(Dataset excerpts):
_ _ _ _ _ _ _
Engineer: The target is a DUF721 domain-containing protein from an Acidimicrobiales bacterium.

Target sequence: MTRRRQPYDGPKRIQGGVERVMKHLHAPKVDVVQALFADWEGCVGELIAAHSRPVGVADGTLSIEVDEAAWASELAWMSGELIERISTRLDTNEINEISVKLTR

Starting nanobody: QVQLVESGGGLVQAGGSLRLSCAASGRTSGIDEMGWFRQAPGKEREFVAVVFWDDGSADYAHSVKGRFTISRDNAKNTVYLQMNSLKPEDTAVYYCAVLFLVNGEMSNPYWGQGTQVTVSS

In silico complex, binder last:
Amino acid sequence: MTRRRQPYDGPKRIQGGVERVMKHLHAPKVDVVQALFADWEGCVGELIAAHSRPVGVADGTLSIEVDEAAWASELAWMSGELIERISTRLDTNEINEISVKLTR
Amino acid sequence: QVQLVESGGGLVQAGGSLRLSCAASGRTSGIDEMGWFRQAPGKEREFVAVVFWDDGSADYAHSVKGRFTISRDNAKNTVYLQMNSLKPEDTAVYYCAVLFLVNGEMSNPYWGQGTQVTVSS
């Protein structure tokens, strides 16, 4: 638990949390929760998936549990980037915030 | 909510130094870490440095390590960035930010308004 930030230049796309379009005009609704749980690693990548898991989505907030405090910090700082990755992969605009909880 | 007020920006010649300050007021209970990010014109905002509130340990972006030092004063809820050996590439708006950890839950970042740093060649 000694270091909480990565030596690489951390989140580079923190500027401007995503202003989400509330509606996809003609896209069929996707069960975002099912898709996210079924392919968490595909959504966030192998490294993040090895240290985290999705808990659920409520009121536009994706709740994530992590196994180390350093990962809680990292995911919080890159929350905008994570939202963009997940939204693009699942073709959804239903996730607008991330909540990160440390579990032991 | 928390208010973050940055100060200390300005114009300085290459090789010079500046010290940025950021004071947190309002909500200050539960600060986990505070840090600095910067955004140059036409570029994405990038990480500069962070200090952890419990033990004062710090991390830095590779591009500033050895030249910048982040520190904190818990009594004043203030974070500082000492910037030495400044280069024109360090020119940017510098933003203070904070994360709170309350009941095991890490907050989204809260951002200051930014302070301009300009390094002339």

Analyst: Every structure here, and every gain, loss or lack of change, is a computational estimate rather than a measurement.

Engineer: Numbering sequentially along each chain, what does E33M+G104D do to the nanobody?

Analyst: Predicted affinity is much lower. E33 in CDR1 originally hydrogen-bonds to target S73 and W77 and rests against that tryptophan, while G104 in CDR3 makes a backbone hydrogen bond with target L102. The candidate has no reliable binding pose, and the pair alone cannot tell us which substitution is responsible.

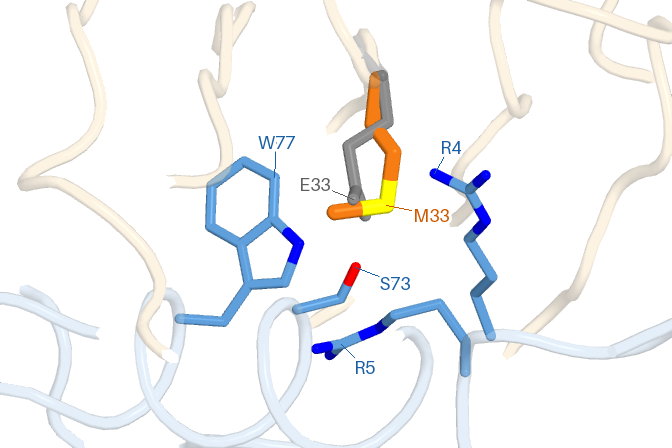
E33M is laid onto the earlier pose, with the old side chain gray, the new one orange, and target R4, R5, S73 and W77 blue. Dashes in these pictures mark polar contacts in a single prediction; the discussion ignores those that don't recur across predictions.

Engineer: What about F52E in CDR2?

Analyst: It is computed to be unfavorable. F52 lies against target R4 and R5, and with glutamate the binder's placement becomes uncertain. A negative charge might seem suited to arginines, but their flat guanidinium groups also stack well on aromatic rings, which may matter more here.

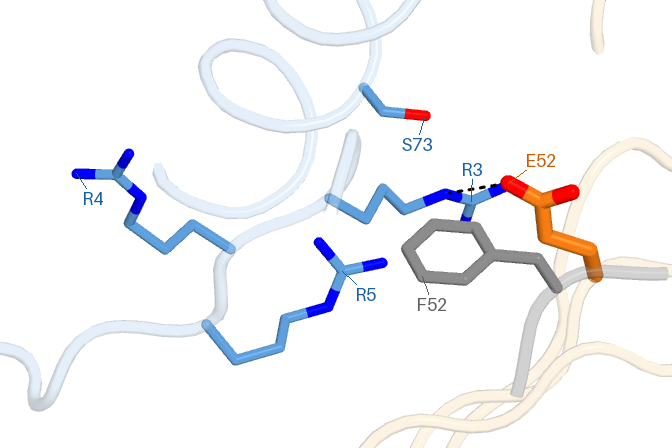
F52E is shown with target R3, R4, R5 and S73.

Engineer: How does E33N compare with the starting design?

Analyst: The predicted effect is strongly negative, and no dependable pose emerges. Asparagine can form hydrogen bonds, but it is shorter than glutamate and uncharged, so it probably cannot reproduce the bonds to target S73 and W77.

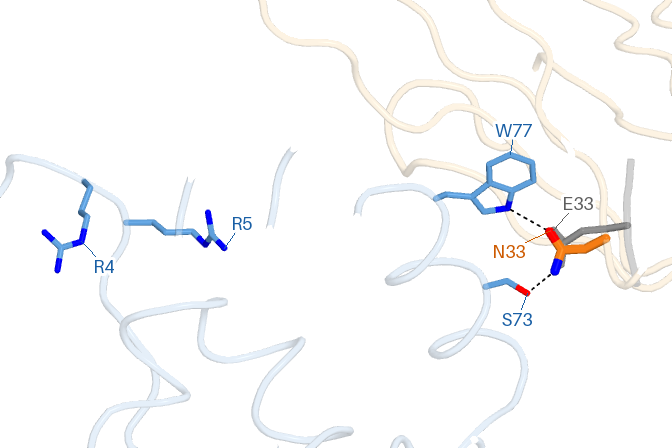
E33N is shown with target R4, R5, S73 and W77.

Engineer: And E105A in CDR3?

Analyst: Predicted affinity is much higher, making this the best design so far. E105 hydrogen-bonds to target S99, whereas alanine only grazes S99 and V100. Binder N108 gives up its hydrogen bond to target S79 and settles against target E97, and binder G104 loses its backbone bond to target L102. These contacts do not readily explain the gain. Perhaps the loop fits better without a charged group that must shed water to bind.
_ _ _ _ _ _ _
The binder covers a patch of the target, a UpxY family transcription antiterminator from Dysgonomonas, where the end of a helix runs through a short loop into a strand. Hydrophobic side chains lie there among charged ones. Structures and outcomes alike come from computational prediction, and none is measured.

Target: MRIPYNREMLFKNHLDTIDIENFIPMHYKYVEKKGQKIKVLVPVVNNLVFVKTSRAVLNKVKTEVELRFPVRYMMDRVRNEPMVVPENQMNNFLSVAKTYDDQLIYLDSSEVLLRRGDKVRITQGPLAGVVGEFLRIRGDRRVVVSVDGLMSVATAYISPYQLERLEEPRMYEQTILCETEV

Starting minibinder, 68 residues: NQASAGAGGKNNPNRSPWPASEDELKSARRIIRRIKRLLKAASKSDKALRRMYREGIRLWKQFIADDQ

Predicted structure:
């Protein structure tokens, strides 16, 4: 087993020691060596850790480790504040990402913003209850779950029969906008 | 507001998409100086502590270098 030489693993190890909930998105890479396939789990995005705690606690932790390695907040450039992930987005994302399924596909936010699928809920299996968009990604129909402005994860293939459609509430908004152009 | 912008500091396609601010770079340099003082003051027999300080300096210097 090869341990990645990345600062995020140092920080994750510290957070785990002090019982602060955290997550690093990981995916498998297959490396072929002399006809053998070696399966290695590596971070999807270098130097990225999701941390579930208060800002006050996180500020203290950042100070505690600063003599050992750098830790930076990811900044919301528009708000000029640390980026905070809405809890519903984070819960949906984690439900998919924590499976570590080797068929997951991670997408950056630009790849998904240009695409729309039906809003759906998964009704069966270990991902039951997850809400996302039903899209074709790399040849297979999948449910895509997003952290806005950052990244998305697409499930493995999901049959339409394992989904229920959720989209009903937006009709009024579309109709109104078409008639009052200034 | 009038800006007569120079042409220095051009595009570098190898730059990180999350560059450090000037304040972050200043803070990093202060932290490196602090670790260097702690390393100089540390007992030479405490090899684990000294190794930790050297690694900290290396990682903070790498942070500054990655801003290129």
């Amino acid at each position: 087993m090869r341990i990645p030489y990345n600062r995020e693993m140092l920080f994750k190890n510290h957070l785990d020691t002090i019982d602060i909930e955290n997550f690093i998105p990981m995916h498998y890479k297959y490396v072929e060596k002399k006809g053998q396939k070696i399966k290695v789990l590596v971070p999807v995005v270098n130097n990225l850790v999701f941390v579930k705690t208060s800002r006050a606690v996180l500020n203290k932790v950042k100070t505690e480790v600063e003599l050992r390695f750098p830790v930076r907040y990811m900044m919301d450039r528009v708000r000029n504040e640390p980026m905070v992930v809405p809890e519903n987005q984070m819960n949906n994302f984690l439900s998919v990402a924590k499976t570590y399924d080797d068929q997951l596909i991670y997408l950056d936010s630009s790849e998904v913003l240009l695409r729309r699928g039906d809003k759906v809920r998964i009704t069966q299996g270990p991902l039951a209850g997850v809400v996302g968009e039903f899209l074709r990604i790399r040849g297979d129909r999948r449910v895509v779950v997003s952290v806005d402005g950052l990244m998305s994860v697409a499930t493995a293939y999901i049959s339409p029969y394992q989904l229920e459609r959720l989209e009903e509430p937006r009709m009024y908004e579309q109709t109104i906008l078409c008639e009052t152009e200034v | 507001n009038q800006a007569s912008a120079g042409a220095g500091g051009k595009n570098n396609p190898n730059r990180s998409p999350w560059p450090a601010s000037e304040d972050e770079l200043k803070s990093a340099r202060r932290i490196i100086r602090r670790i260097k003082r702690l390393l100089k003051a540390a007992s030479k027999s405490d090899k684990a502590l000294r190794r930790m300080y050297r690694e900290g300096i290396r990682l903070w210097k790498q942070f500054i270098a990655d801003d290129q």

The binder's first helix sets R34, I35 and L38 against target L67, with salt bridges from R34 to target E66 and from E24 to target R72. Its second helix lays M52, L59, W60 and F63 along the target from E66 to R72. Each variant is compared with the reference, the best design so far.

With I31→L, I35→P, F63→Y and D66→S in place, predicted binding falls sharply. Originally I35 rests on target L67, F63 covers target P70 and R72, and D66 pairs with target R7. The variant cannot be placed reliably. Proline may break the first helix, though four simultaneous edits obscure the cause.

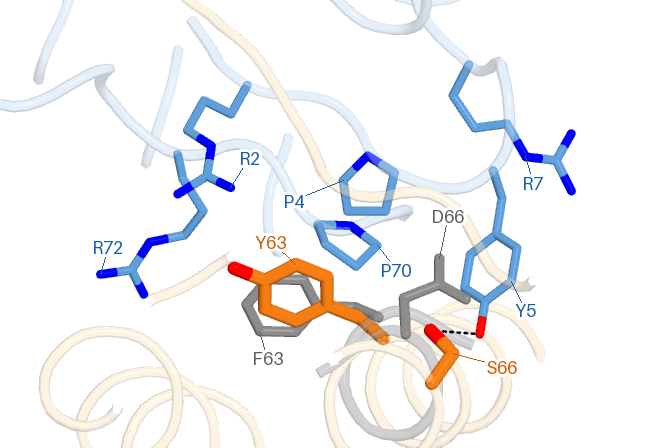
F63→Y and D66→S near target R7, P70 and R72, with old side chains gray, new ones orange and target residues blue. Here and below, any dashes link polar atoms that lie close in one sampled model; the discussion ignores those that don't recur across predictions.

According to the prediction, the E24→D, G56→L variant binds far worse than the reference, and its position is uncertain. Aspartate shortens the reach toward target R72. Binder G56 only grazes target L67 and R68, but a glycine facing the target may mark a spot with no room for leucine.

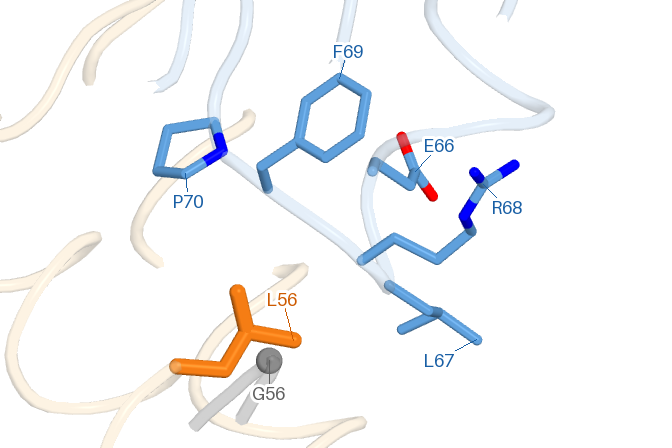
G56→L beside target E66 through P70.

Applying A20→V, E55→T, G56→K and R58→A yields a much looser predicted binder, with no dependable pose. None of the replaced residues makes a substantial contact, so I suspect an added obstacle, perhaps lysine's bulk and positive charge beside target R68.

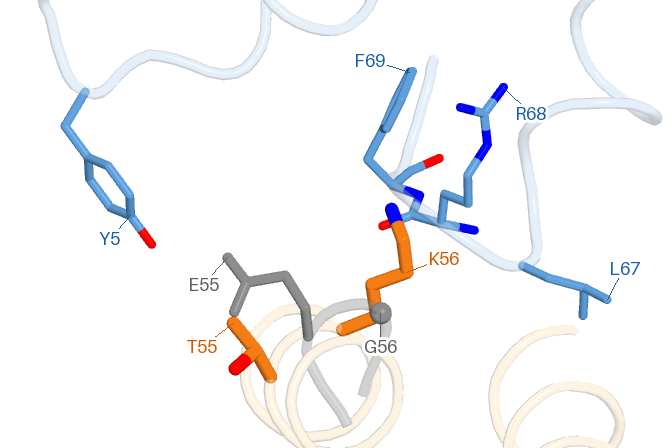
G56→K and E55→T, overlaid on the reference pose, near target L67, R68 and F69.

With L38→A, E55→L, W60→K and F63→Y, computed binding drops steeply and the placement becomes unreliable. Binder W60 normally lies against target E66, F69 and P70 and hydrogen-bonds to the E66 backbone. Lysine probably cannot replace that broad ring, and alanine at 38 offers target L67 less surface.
_ _ _ _ _ _ _
(Exercise details):
Please report how many lines of the listing contain the word "beside", and include nothing beyond that number.

(Your solution):
2